The act of forgiveness is primarily for your own healing. If you want to let the person know that you are in the process of forgiving him or her, it could benefit them, of course, but that is not the primary purpose or necessary for forgiveness. In my experience, those being forgiven get the message in subtle ways that they may not even be aware of. We're all connected to each other, and our thoughts travel through the ether — everything one does in thought and deed, affects everyone one is connected to. This aspect of life has been documented as applied to the distant healing affects of prayer.

Forgiveness also doesn't mean holding to some ideal of having to forgive everyone for everything, always or forcing oneself to forgive someone before one is ready to.

Once, when facilitating a meditation retreat, I played my "Forgiveness Meditation" tape and did the meditation along with the retreat participants.

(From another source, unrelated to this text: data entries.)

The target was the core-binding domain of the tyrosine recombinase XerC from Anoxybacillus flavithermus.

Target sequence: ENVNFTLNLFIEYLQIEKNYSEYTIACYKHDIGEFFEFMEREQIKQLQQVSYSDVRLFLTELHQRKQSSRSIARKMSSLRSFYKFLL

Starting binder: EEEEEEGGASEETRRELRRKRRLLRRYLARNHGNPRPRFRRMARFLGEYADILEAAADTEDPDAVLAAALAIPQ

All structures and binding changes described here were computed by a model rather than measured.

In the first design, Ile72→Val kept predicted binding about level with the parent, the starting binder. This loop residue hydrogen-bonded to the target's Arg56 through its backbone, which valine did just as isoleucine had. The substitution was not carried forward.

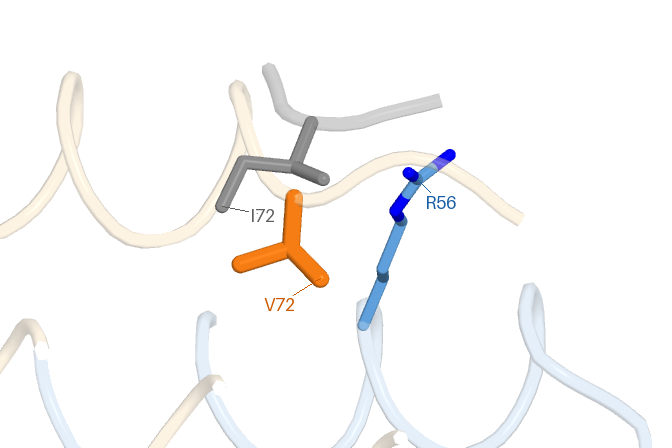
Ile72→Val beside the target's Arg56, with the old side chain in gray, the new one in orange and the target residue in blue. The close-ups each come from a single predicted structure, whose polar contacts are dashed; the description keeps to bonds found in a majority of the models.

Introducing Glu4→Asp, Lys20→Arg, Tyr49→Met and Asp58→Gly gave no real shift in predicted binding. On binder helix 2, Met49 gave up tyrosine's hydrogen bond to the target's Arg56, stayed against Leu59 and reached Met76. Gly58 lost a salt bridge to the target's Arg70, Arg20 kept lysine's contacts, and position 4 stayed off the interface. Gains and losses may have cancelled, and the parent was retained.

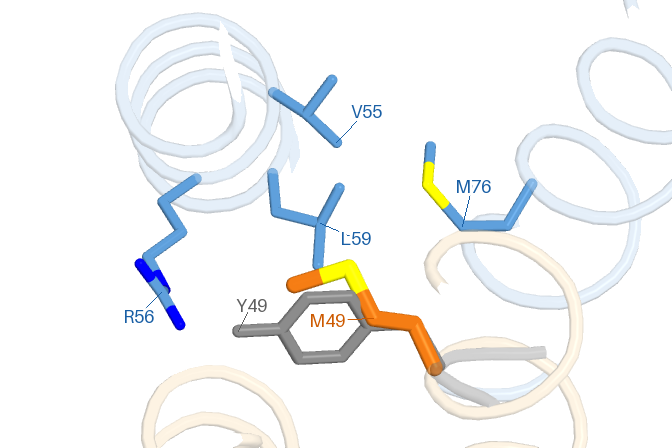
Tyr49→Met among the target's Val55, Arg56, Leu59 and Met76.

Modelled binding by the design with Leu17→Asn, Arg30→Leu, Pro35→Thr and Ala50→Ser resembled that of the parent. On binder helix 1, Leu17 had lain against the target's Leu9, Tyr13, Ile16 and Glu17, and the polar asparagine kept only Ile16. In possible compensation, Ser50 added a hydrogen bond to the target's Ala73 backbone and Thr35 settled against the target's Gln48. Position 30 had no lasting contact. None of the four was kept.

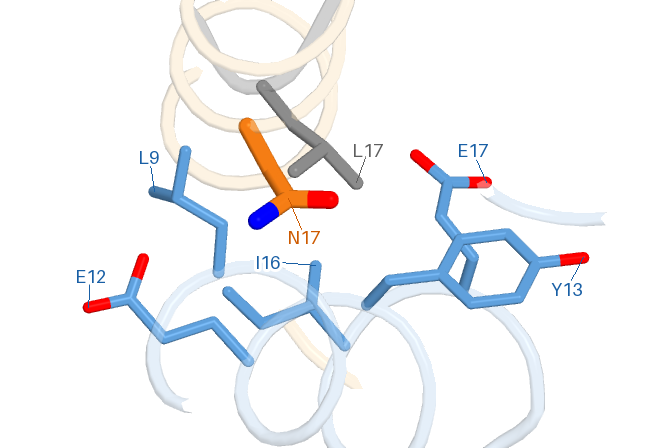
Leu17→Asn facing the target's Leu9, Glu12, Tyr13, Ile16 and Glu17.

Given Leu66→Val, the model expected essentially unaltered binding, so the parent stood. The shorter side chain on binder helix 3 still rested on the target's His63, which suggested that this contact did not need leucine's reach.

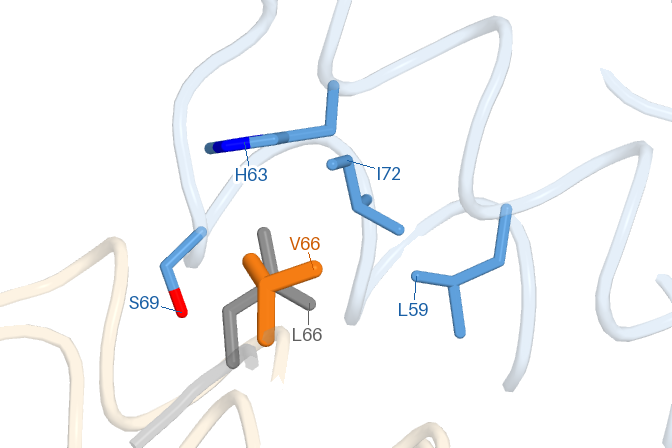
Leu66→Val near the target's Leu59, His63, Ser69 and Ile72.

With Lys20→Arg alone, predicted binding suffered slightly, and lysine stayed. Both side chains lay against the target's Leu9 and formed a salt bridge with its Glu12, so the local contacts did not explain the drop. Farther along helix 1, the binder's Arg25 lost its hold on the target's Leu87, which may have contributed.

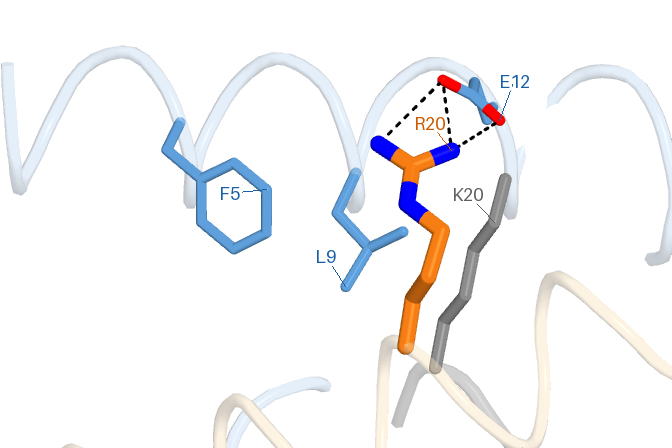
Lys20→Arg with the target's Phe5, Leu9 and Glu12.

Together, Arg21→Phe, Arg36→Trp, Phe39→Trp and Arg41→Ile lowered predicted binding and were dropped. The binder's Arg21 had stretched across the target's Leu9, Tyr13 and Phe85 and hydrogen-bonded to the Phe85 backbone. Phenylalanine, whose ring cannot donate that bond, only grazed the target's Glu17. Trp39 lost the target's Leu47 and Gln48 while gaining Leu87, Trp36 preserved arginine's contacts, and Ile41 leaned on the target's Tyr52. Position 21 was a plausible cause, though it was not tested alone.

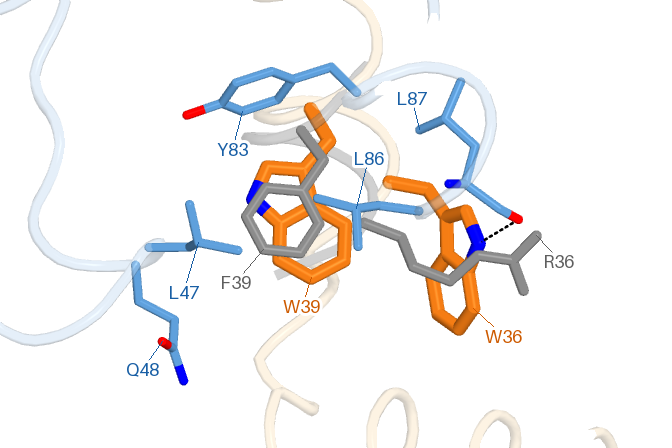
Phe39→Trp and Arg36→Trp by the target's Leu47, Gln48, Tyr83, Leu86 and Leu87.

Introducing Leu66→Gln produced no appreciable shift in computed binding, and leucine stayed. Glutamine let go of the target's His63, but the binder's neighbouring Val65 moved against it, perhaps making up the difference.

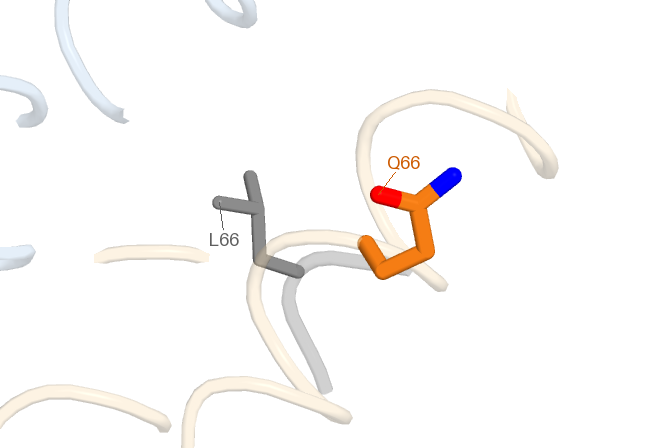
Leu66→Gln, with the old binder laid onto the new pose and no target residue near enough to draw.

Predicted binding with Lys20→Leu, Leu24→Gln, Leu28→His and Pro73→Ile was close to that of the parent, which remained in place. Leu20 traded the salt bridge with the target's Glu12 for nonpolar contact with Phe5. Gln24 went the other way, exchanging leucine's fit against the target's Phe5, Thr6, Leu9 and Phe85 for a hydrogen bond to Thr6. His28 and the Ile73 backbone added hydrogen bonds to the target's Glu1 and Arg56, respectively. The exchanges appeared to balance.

There was someone in my life at the time who had hurt me more than anyone else had ever hurt me and I tried to forgive this person in the meditation but couldn't. I had this idea that I should be able to, especially since I was teaching forgiveness, but it just wasn't possible. Finally, I gave up trying to forgive this person and instead, forgave myself for not being able to forgive. Eventually, when the time was right for me, I was able to forgive this person.

Forgiving, in my mind, really means being willing to feel “The Pain.” I call it The Pain instead of your pain or my pain because, in truth, it is a pain that is shared by all human beings. It is just played out this way and that way in different places with different people.

When someone hurts me, they are giving me the pain which is too great for them to hold. If I resist it, it hurts and persists as anger and resentment. If I am willing to receive it, it hurts and then passes through me. This way, I don't hold onto any resentment and there's nothing and no one to forgive. And the person who gave me the pain gets to see it right in front of his or her nose and has the opportunity (because of my willingness to feel it) to safely feel what was previously too much to feel and thereby to achieve some degree of healing for him or herself. The pain, if shared in this way, becomes a catalyst for healing instead of hurting. When one becomes completely willing to feel the pain, forgiveness and healing automatically follow.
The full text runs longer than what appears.